News

You Won't Believe What the Supreme Court Did Now

by Emma Cueto

So here's a cheerful fact. We currently live in a country where a woman can legally be fired over breastfeeding because "men can lactate, too." At least that's the message the Supreme Court sent when they decided not to hear the case of Angela Ames who alleges she was fired from Nationwide Insurance after trying to get her employers to provide her with a place to pump breast milk. And if you think all of this sounds outrageous, I can assure you, it only gets more so.

According to Ames's account, after returning from maternity leave, she was informed that she would not have access to a room in which to pump breast milk for several days until her "paperwork had processed," something she had not been told before. She was told that in the meantime she could try to use a room used by sick employees, though it was occupied at the time she inquired. Since breastfeeding or pumping breast milk isn't something that can be put off indefinitely, Ames says she went to speak with her department head who instead coerced her into writing and signing a letter of resignation, telling her "just go home to be with your babies."

Yes, in the 21st century, this happened. A workplace basically sent the message that if women want to be mothers, they should stay home with their kids — because God knows no one at the office is going to even provide the bare minimum necessary to allow you to make being a working mom possible.

You know that "Nationwide is on your side" motto? Well, if you're a woman, it doesn't seem like it.

The even more outrageous part of all of this, of course, is that the trial court apparently did not consider this to be a case of sex discrimination, since they found that Ames did not take sufficient steps to complain internally — even though she went to her department head, who responded by forcing her to resign.

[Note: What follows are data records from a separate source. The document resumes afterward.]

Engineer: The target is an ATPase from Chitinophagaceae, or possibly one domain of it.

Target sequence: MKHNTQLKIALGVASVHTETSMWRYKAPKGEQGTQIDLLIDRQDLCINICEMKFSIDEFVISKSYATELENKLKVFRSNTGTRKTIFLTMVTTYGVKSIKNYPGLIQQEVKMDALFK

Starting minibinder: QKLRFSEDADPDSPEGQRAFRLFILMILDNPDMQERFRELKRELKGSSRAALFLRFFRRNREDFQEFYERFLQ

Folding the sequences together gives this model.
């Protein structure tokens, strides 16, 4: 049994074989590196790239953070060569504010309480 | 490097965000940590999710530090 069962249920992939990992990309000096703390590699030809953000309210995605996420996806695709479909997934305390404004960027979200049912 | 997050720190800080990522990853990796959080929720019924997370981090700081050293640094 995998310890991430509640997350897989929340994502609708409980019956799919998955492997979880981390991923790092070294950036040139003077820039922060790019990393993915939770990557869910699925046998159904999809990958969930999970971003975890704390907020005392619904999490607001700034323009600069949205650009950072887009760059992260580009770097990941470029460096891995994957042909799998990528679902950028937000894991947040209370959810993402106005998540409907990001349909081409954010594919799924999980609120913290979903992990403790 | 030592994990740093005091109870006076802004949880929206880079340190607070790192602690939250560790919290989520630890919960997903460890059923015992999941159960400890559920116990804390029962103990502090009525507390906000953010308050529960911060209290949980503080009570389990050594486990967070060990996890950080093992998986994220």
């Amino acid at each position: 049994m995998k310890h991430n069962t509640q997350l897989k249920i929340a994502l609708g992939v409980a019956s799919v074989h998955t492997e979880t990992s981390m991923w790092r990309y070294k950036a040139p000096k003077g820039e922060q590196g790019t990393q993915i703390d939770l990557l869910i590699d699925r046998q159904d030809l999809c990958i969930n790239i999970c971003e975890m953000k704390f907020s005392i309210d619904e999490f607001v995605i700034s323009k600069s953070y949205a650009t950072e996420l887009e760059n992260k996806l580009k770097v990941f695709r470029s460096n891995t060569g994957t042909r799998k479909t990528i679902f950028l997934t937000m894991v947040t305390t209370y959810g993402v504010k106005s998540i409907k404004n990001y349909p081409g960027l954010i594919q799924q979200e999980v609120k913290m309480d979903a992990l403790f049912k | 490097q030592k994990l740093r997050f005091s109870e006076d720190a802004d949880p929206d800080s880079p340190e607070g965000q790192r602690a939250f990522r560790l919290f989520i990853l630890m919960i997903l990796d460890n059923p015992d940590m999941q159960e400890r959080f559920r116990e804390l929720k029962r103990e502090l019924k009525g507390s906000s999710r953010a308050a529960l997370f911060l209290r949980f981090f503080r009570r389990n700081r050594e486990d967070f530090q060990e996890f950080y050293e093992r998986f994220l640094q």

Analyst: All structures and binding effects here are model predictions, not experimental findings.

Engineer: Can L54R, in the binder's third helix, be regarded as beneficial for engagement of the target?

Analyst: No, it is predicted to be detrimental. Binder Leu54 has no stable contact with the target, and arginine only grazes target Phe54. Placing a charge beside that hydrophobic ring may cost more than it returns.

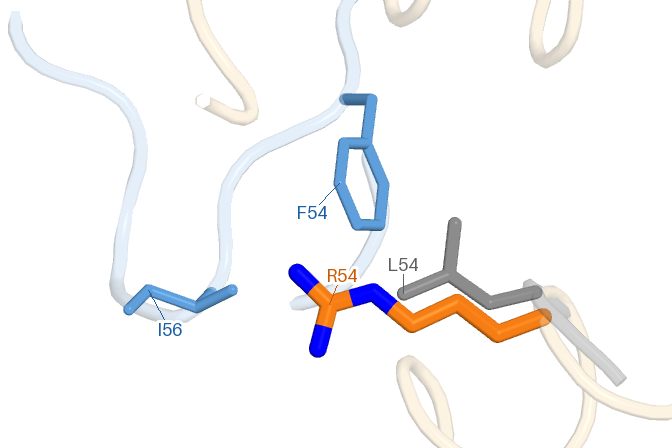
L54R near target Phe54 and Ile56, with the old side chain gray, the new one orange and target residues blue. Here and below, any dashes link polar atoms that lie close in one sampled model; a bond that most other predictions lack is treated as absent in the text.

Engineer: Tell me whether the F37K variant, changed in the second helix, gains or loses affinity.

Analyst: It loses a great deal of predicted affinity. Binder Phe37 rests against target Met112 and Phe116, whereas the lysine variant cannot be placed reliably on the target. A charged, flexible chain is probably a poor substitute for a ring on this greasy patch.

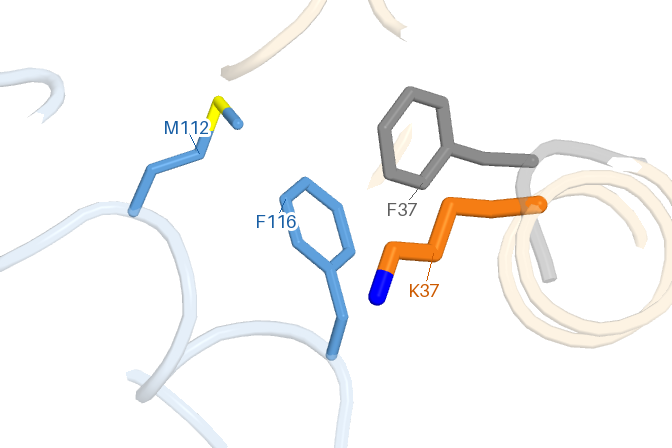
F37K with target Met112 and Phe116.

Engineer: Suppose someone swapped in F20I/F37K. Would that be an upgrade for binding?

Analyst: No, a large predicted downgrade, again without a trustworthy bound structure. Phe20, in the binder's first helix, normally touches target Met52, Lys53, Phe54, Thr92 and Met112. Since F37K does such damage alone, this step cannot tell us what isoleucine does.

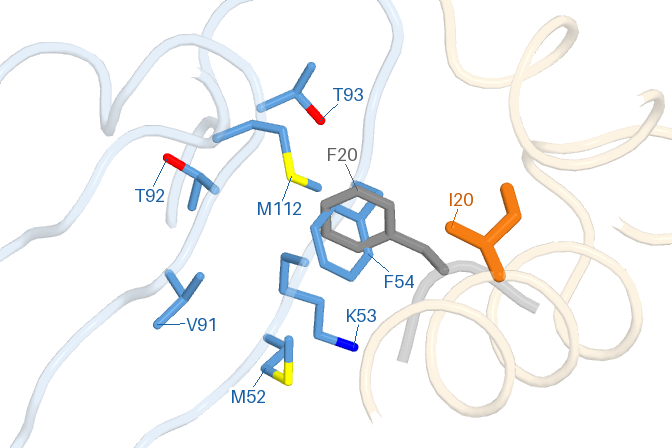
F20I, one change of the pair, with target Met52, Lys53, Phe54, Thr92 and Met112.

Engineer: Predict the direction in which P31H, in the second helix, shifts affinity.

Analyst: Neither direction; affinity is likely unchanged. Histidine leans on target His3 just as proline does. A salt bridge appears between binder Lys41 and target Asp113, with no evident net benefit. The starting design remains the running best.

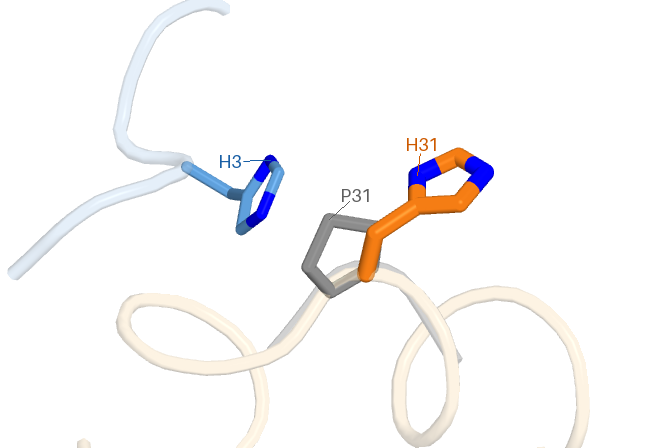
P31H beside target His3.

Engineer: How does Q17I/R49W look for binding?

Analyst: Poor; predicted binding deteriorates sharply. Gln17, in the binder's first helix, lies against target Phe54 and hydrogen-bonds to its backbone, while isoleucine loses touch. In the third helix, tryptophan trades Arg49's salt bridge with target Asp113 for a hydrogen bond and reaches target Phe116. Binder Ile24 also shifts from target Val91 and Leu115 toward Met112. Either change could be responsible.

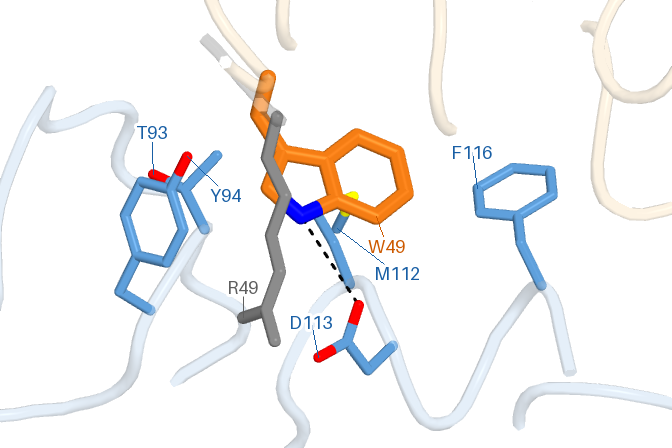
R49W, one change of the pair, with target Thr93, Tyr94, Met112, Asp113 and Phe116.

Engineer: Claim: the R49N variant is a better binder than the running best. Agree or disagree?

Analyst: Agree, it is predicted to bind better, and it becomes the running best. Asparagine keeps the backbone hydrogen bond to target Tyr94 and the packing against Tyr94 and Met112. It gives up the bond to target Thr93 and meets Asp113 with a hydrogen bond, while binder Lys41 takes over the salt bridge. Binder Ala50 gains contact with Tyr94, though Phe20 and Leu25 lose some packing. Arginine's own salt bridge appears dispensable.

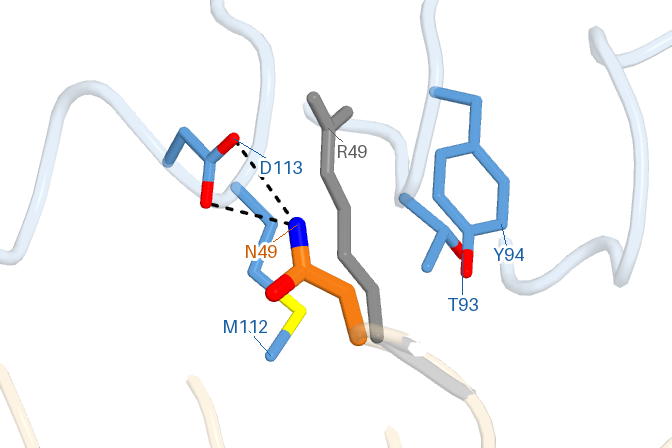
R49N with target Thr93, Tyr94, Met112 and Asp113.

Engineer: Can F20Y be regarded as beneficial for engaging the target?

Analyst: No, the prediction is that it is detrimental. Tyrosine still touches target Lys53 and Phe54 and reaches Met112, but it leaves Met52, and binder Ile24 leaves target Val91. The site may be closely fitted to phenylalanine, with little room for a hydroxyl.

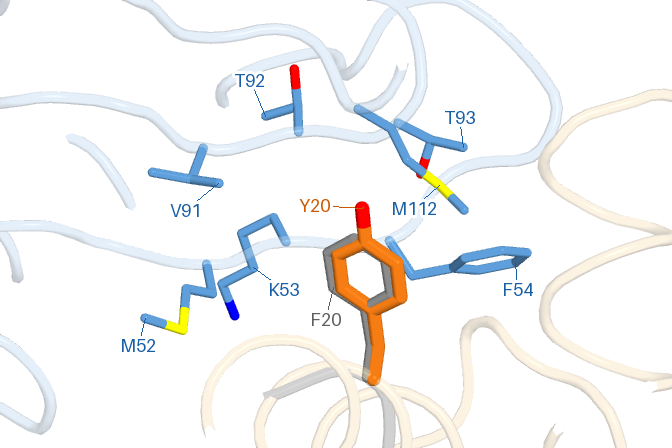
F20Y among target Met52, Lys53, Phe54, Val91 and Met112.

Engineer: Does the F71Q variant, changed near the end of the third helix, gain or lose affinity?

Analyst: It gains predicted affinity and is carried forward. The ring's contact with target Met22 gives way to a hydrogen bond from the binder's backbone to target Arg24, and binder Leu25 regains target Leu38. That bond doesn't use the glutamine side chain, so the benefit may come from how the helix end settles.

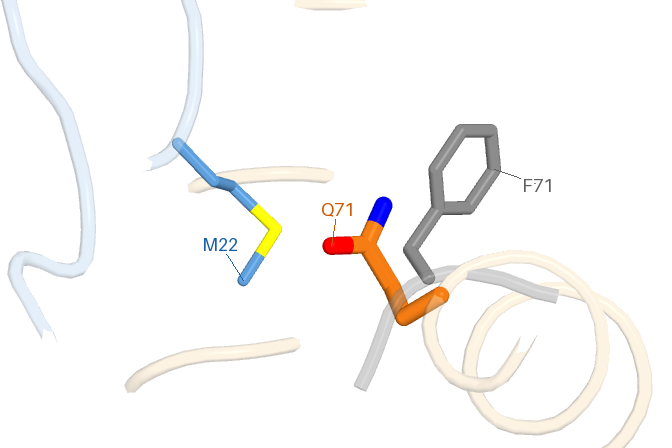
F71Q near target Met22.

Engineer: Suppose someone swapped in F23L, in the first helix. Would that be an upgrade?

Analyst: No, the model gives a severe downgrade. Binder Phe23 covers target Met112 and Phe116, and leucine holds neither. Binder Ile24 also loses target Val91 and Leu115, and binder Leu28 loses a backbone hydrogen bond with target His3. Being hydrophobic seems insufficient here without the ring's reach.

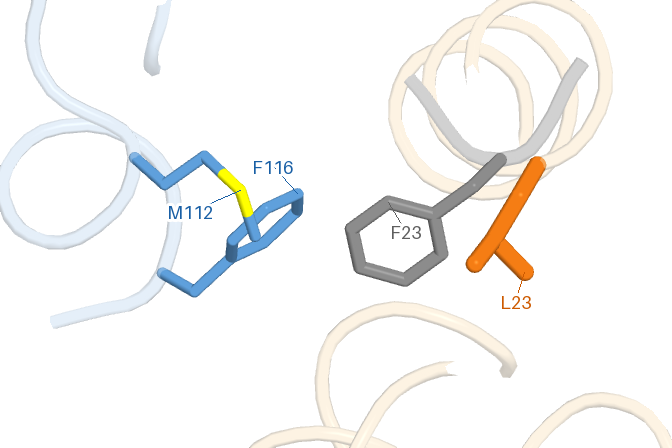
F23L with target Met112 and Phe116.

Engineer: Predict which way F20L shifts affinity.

But even if she had taken what the courts consider "necessary steps," apparently, the original trial court claimed her firing would still not be a case of sex discrimination because, and I quote, "men can lactate, too."

And while that's true, to claim that it somehow means firing a woman over breastfeeding is not a gender-based issue is to be willfully obtuse to reality. Ames was fired because her company refused to make basic allowances for a biological process that is coded as female and is almost exclusively undergone by female-bodied people. The fact that biological sex does not divide into stark, all-or-nothing, binary categories does not change that fact. To fire a woman because it would be too much bother to give her a place to pump breast milk is absolutely sex discrimination.

Unfortunately, the Supreme Court declined to take Ames's case, leaving the verdict of the trial court intact. So this lunacy is allowed to stand.

Welcome to America! Where gender binaries are completely biologically determined and totally absolute when we're refusing to recognize trans people, but as soon as it's time to give women rights in the workplace we can't wait to talk about male lactation.